Antibiotic-induced alterations in the gut microbiota are implicated in many metabolic and inflammatory diseases, increase the risk of secondary infections and contribute to the emergence of antimicrobial resistance. Here we report the design and in vivo performance of an engineered strain of Lactococcus lactis that altruistically degrades the widely used broad-spectrum antibiotics β-lactams (which disrupt commensal bacteria in the gut) through the secretion and extracellular assembly of a heterodimeric β-lactamase. The engineered β-lactamase-expression system does not confer β-lactam resistance to the producer cell, and is encoded via a genetically unlinked two-gene biosynthesis strategy that is not susceptible to dissemination by horizontal gene transfer. In a mouse model of parenteral ampicillin treatment, oral supplementation with the engineered live biotherapeutic minimized gut dysbiosis without affecting the ampicillin concentration in serum, precluded the enrichment of antimicrobial resistance genes in the gut microbiome and prevented the loss of colonization resistance against Clostridioides difficile. Engineered live biotherapeutics that safely degrade antibiotics in the gut may represent a suitable strategy for the prevention of dysbiosis and its associated pathologies.
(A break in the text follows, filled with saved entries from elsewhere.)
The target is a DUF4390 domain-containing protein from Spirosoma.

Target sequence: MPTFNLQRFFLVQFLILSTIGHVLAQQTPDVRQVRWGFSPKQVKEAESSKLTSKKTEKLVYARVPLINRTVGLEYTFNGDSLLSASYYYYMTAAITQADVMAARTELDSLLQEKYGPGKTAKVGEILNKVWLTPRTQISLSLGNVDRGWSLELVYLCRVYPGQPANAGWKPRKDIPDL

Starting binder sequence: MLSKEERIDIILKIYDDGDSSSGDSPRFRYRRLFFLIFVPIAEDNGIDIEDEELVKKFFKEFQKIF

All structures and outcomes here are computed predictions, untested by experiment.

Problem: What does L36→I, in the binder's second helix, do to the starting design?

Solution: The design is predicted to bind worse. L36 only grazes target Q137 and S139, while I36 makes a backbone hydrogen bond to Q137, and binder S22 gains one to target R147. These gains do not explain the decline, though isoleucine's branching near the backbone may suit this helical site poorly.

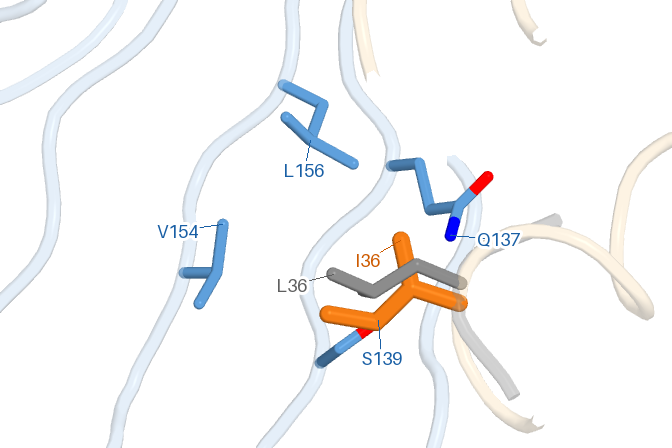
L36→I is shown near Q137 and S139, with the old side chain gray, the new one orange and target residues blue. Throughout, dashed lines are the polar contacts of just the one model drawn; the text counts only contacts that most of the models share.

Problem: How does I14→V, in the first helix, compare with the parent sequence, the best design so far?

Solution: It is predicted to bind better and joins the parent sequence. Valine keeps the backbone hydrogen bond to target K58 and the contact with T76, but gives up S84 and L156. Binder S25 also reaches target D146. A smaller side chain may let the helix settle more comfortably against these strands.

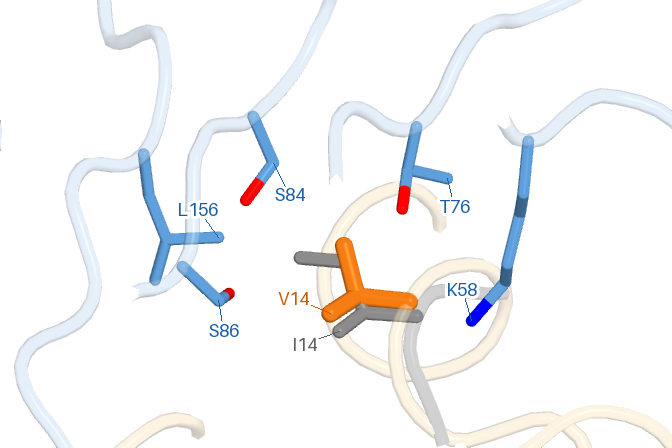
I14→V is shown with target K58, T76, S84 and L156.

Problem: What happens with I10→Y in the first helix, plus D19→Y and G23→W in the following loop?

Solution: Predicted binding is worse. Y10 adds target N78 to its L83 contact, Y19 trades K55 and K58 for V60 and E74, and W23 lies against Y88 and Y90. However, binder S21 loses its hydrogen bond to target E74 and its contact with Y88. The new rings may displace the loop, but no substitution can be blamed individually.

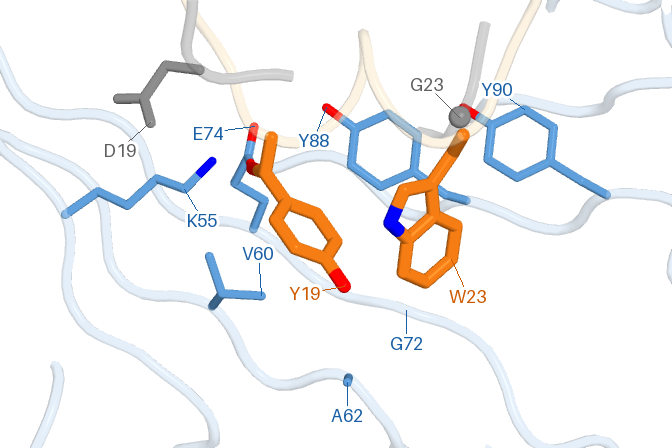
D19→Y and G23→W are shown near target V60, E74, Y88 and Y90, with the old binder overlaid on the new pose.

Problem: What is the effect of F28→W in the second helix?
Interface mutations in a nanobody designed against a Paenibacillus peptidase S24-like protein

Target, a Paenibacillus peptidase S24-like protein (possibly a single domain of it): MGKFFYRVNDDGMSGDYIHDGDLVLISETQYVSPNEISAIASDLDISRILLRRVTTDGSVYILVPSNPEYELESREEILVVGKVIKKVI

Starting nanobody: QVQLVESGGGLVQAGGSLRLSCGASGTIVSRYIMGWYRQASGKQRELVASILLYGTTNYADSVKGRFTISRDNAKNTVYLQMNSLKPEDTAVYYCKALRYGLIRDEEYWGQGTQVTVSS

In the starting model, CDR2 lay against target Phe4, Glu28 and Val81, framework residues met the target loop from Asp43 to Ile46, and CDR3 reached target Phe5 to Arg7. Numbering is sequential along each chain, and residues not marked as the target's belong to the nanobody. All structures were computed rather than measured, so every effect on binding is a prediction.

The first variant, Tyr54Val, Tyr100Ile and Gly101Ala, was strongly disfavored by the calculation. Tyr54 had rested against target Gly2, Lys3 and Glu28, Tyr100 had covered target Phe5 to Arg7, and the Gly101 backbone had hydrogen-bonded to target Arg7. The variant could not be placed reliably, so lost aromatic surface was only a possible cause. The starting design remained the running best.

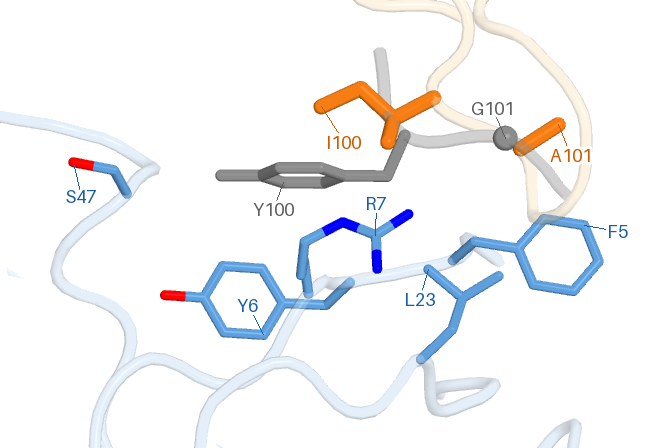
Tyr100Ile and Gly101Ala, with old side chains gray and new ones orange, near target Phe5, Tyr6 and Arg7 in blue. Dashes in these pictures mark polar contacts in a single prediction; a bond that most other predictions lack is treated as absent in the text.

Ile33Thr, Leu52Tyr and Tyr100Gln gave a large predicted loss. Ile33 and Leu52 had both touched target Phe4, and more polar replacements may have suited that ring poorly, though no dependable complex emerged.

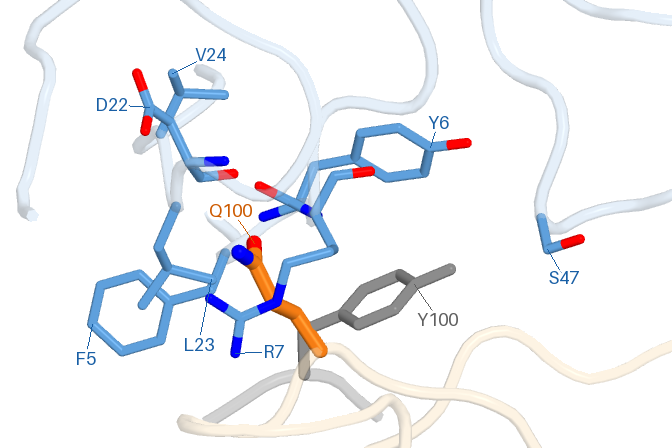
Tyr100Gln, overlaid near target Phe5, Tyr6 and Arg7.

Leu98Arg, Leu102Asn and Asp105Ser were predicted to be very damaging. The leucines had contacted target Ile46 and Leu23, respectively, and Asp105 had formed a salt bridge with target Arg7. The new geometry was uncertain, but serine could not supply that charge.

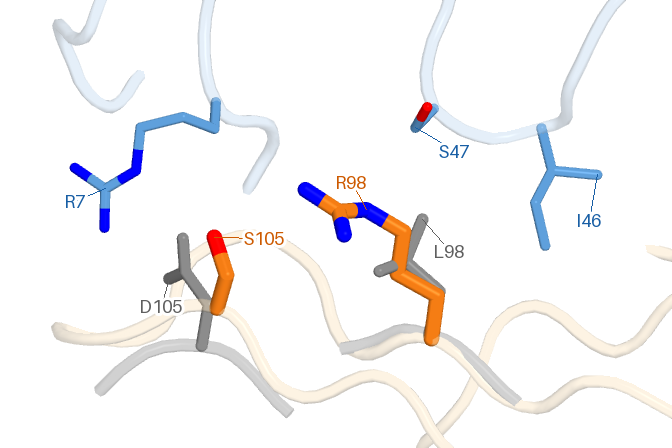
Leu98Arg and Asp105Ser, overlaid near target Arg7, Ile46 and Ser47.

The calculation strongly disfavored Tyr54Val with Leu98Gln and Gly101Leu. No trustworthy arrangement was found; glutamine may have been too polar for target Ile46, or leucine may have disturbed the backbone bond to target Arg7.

抗生素引起的肠道菌群改变与许多代谢性疾病和炎症性疾病有关，会增加继发感染的风险，并导致出现抗生素耐药性。在这里，我们报告了乳酸乳球菌工程菌株的设计和体内性能通过异二聚体 β-内酰胺酶的分泌和细胞外组装，无私地降解广泛使用的广谱抗生素 β-内酰胺（破坏肠道中的共生细菌）。工程化的 β-内酰胺酶表达系统不会赋予生产细胞 β-内酰胺抗性，并且通过遗传上不相关的双基因生物合成策略进行编码，该策略不易通过水平基因转移传播。在肠外氨苄青霉素治疗的小鼠模型中，口服补充工程化的活生物治疗药物可在不影响血清氨苄青霉素浓度的情况下最大限度地减少肠道菌群失调，防止肠道微生物组中抗菌素耐药基因的富集，并防止对艰难梭菌的定植耐药性丧失. 能够安全降解肠道中抗生素的工程化活生物治疗剂可能是预防生态失调及其相关病症的合适策略。